То же самое он сообщил и московскому князю. Теперь, после падения тверского князя, в распоряжении великого хана как-то неожиданно и неприятно для него оказалось очень мало князей, коих можно было ставить на коноводство в этом дремучем и диковатом русском улусе. Если считать по головам, князей было завались, но требовался ещё и вес, подкрепленный богатством личного княжеского удела, и хорошая родословная. Что толку назначить в великие владимирские князья кого-либо из муромских или пронских князьков? Эти захудалые рюриковичи, чьи отцы и деды никогда не сиживали на золотом владимирском столе, на какое уважение они могут рассчитывать со стороны более матёрых соседей? Оставались, пожалуй, только двое: князь суздальский и московский.

— Ты, князь Иван, возглавишь вспомогательное войско из русских дружин.

Вспомогательное — вовсе не значило, что в то время как ордынские нукеры будут класть головы, штурмуя укрепленные грады тверской земли, русским позволят отсиживаться в тылу. Скорее наоборот, как раз их, помогальщиков, и погонят в бой первыми, щедрой рукой расходуя накопившуюся воинскую силу русских княжеств и ослабляя не только заведомо побежденную Тверь, но и своих союзников-победителей.
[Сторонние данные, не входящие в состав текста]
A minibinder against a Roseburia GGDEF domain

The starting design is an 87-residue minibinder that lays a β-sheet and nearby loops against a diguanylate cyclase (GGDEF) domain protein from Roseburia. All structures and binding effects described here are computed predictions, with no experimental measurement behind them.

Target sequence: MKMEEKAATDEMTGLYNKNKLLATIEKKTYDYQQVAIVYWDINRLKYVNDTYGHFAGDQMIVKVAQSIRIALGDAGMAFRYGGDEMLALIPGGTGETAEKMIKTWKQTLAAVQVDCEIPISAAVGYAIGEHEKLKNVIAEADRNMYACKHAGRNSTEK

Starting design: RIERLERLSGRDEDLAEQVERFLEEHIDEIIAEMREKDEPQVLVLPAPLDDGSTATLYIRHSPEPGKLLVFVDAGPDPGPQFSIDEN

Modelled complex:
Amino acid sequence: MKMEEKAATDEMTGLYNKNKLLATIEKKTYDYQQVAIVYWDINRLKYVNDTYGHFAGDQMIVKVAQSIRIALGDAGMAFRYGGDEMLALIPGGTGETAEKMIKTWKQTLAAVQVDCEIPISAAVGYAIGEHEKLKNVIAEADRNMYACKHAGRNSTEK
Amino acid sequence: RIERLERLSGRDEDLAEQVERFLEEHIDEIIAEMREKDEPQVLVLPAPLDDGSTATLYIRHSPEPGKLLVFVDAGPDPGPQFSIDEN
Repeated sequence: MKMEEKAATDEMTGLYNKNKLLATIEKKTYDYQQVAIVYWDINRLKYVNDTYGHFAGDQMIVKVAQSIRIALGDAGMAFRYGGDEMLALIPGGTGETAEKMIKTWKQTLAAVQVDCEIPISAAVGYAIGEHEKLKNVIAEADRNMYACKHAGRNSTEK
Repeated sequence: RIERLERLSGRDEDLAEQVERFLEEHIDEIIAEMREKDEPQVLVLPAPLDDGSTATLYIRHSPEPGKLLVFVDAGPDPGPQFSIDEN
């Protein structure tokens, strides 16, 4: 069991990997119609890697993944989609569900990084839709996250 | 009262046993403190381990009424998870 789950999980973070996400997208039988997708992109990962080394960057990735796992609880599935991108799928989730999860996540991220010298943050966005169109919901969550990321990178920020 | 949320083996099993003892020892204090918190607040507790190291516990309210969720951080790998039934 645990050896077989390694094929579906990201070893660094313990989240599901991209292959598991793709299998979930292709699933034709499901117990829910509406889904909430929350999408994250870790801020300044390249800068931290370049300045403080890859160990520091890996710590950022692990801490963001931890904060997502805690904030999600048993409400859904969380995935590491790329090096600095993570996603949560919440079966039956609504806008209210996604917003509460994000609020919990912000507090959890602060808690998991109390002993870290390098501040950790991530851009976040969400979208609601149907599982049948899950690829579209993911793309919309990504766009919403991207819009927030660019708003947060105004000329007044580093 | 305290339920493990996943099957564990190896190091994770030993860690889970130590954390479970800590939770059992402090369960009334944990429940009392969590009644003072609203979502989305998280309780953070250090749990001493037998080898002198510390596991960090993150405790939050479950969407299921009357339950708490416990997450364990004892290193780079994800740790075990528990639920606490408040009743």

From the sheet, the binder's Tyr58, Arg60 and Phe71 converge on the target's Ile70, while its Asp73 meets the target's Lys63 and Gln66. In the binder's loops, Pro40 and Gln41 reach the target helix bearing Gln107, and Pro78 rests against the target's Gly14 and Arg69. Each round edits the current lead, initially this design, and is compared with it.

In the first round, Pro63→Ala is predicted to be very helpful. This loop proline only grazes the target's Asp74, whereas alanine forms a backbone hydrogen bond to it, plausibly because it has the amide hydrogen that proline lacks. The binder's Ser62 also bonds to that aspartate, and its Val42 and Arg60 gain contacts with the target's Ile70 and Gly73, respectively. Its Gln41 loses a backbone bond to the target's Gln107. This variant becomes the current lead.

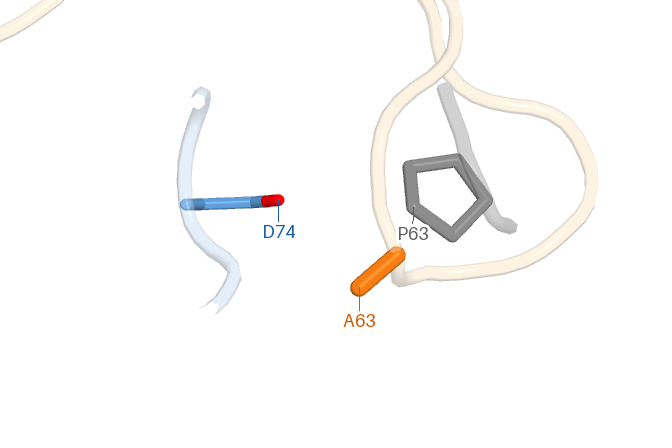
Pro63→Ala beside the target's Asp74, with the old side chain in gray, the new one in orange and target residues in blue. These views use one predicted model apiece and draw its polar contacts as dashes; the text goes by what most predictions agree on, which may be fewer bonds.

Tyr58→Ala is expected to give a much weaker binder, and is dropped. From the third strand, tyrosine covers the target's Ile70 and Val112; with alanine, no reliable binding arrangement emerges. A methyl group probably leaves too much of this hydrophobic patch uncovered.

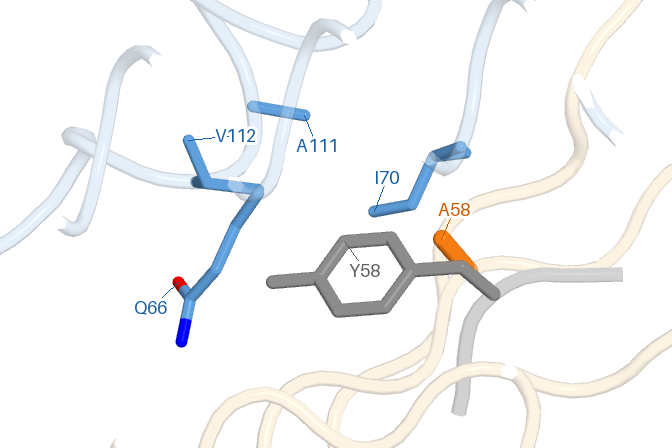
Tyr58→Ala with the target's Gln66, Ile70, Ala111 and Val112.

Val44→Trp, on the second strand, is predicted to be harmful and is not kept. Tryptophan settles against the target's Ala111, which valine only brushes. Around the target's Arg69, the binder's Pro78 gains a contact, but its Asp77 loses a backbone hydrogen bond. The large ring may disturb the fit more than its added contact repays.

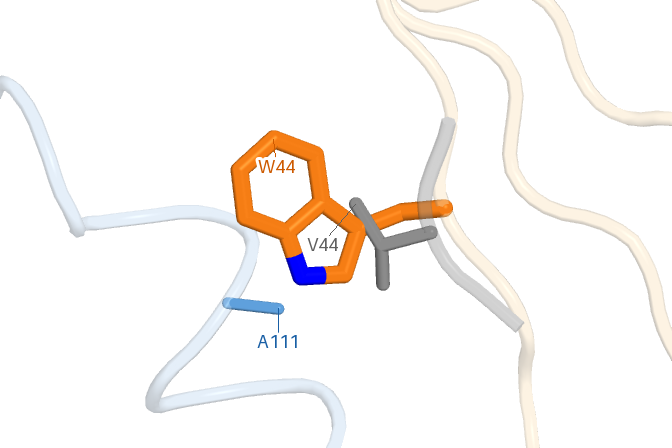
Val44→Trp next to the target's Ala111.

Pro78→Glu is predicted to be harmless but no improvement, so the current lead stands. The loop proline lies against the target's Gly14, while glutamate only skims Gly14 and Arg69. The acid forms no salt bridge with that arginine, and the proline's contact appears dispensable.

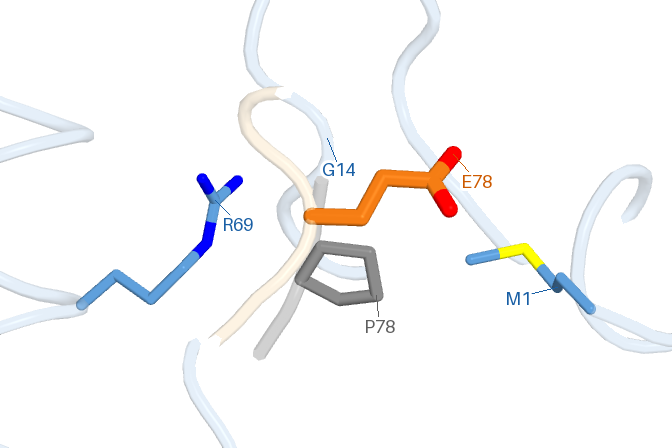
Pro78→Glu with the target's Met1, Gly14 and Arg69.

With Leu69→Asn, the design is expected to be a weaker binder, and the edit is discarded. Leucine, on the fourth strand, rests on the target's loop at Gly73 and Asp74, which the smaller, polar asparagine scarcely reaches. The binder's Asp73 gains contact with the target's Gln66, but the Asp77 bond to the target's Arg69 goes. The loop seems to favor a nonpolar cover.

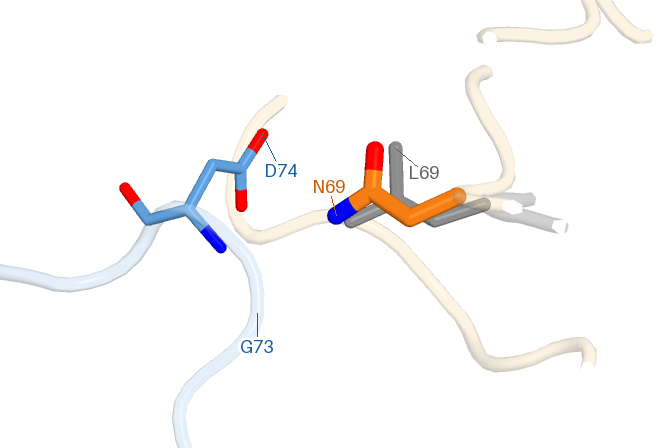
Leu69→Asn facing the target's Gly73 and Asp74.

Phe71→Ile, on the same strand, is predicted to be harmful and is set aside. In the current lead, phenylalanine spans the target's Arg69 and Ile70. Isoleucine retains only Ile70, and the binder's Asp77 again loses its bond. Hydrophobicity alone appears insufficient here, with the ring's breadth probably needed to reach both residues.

Узбек снова пристально вгляделся во взволновано-порозовевшее лицо москвитянина, на нем не читалось ничего, кроме обожания его ханского величества. В любовь со стороны вассалов хан не верил, по крайней мере — в долговременное и постоянное обожание лично его, хана Узбека, но тут случай был особый: назначение для московского князя было большим подарком. «Уж кого-кого, а тверского князя будет трепать как собака варежку», — подумалось хану.

Великий хан милостиво оставил князя Ивана на подоспевший обед, последствия которого бурно обсуждались остальными князьями, все ещё толокшимися в ставке. «Вот вертляв Ванька! В него и в ступе пестом не угодишь…» — кричал, упившись пьян, суздальский князь, узнав, что хан неожиданно изменил первоначальное намерение и теперь татарские силы пойдут на Тверь не более коротким путем через московские земли, а с крюком, через его суздальщину и Нижний Новгород. Было отчего пить и негодовать: даже простой проход пятидесятитысячного войска ордынцев означал разорение хозяйства на полосе в сто вёрст шириной. «Эти акриды диавольские ведь все наши княжества обожрут по пути!», — вторили суздальскому остальные неудачники-князья. Но поделать уже ничего было нельзя. С тем и покинули Орду, обязавшись быть с дружинами в Городце к концу никольского поста.